Well produced by Nick Launay and the band, the album ranges from the exciting hip-hop tape tricks of “When the Generals Talk” to the chiming serenity of “Who Can Stand in the Way,” from songs like “Best of Both Worlds” that practically sound like heavy-metal anthems to odd little ditties (“Bakerman” and “Bells and Horns in the Back of Beyond”). Some of the slower songs drag on too long, and Peter Garrett’s voice, with its broad accent and exaggerated enunciation, isn’t quite as striking as his appearance. But it’s terrific to hear a good band that addresses itself exclusively to public concerns. Red Sails in the Sunset, as John Lydon would say, is not a love song.

Occupy: on Rolling Stone’s Matt Taibi and the wisdom of no set agenda

October 19, 2011

My oldest friend in the world, Roxanne Reynolds (nee Green), who lives in Houston, turned me on to Matt Taibbi’s commentary on Rolling Stone‘s website about Occupy Wall Street. It’s worth reading — you can check it out here.

He notes that the images that have emerged so far of OWS have been misleading stand-offs with the police and nothing truly iconic. “That, to me, speaks volumes about the primary challenge of opposing the 50-headed hydra of Wall Street corruption, which is that it’s extremely difficult to explain the crimes of the modern financial elite in a simple visual,” Taibbi writes. “The essence of this particular sort of oligarchic power is its complexity and day-to-day invisibility: Its worst crimes, from bribery and insider trading and market manipulation, to backroom dominance of government and the usurping of the regulatory structure from within, simply can’t be seen by the public or put on TV. There just isn’t going to be an iconic “Running Girl” photo with Goldman Sachs, Citigroup or Bank of America – just 62 million Americans with zero or negative net worth, scratching their heads and wondering where the hell all their money went and why their votes seem to count less and less each and every year.”

He goes on to offer some thoughtful suggestions about demands that might be made to address out-of-control corporate dominance and economic injustice. But to me, the most ingenious thing about a constitutionally leaderless movement with no stated list of demands is that it puts the responsibility on all of us to transform ourselves from passive observers (O Leader, here’s what you need to do!) to active participants in citizen democracy. If you think something needs to be done, well, what’s stopping you from doing something about it?

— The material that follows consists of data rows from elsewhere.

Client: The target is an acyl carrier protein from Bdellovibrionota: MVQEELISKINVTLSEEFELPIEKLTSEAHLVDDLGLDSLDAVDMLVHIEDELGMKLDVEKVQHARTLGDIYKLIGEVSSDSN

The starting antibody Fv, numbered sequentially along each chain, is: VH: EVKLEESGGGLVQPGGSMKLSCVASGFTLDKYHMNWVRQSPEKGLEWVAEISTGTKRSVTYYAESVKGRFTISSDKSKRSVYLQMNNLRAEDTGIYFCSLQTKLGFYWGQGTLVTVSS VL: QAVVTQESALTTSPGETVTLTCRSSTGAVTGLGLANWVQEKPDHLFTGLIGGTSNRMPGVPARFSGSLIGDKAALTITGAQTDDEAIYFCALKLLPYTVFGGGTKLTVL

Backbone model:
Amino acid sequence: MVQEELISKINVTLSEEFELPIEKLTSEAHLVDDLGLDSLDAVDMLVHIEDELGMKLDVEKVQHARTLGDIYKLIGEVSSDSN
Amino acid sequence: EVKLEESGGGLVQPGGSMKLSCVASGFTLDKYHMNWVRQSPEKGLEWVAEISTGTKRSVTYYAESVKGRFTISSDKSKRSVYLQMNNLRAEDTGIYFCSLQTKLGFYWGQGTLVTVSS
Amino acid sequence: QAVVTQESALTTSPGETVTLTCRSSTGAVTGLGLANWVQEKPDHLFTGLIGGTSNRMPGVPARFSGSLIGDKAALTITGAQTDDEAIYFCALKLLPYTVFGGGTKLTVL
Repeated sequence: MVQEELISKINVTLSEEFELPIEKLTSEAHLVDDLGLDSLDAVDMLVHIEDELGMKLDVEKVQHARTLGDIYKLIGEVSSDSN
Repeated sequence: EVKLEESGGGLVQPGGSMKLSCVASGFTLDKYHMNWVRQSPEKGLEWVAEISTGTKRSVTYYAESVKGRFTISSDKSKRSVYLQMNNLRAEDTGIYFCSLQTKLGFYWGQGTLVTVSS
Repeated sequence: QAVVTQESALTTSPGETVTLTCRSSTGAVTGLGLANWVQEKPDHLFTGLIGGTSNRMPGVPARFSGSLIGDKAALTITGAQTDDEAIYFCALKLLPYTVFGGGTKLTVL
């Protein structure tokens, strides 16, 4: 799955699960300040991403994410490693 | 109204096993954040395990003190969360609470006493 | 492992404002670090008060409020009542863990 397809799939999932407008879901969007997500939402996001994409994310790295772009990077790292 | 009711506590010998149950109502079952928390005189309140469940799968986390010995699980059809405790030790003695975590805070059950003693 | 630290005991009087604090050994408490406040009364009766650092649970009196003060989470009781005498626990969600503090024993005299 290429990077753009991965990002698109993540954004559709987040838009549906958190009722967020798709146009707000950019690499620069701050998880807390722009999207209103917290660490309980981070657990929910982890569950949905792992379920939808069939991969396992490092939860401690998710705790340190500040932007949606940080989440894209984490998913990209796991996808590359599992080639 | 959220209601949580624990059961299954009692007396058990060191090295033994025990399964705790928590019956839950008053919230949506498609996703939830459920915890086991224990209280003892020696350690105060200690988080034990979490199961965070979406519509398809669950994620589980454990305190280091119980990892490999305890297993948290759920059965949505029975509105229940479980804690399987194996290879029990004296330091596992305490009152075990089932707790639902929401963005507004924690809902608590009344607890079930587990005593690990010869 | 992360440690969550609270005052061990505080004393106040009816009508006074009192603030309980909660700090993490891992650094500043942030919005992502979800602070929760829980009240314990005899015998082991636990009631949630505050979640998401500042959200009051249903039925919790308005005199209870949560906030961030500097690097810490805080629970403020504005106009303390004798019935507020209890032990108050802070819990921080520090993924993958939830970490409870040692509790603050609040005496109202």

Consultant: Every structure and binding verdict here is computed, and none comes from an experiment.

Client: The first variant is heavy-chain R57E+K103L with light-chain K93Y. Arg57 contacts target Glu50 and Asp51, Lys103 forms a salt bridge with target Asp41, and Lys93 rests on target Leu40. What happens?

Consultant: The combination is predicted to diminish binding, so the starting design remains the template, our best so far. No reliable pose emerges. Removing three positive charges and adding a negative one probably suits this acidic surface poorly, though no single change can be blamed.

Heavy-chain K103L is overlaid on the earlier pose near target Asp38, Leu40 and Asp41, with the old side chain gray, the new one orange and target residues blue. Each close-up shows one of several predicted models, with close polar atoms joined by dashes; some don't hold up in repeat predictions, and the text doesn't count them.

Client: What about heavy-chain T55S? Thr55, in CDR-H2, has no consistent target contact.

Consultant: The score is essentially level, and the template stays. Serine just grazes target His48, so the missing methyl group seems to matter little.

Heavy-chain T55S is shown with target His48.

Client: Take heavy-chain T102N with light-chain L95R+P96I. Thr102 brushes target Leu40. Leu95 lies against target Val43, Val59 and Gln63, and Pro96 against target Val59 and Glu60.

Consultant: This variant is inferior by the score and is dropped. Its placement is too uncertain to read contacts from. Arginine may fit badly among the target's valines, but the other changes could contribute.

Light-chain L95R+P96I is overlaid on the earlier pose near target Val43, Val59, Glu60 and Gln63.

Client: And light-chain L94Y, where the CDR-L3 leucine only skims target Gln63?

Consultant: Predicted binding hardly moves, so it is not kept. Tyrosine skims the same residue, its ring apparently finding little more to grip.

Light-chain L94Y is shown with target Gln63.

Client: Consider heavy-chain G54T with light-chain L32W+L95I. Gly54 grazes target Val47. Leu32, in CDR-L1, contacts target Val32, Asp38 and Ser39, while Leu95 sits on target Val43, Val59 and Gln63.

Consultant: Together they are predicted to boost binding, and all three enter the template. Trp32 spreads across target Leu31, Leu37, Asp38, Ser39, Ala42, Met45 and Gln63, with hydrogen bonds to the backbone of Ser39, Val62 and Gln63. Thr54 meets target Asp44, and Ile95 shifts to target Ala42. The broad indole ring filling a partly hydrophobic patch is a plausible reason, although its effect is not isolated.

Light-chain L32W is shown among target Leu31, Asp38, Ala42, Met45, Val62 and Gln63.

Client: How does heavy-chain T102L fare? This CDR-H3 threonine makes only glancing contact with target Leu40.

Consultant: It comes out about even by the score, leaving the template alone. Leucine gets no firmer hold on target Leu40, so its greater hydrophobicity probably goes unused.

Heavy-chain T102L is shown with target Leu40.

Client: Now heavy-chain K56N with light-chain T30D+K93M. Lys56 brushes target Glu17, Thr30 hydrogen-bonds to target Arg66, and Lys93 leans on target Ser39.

Did you have a response when you heard that Bank of America’s revenues took a big leap last quarter? Did your income take a big leap last quarter? If you have something to say about that, don’t wait for somebody else to say it for you. Occupy Wall Street is giving us all notice that it’s possible to have these conversations and ask these questions aloud.

It’s as much about cultivating a world-view as ticking items off a list, and the model that is emerging is person-to-person, which is really how consciousness gets raised.


It’s also fascinating to watch how apologists for corporate culture (not to mention any names…David Brooks) are reacting to the emergence of Occupy Wall Street. Someone sent me a link to an article from Investor’s Business Daily titled “Tax the Rich? Good Luck with That” whose basic point makes sense to me — that when you shift the tax rates, people with higher incomes simply report less (and nobody complains). But the language of the piece, which liberally refers to “leftists in general,” reflects the kind of paranoid thinking that sees correcting economic injustice in terms of rounding up the country’s 400 billionaires and confiscating their possessions (a short step to, you know, shooting them in the street). We’re going to see a lot more of this.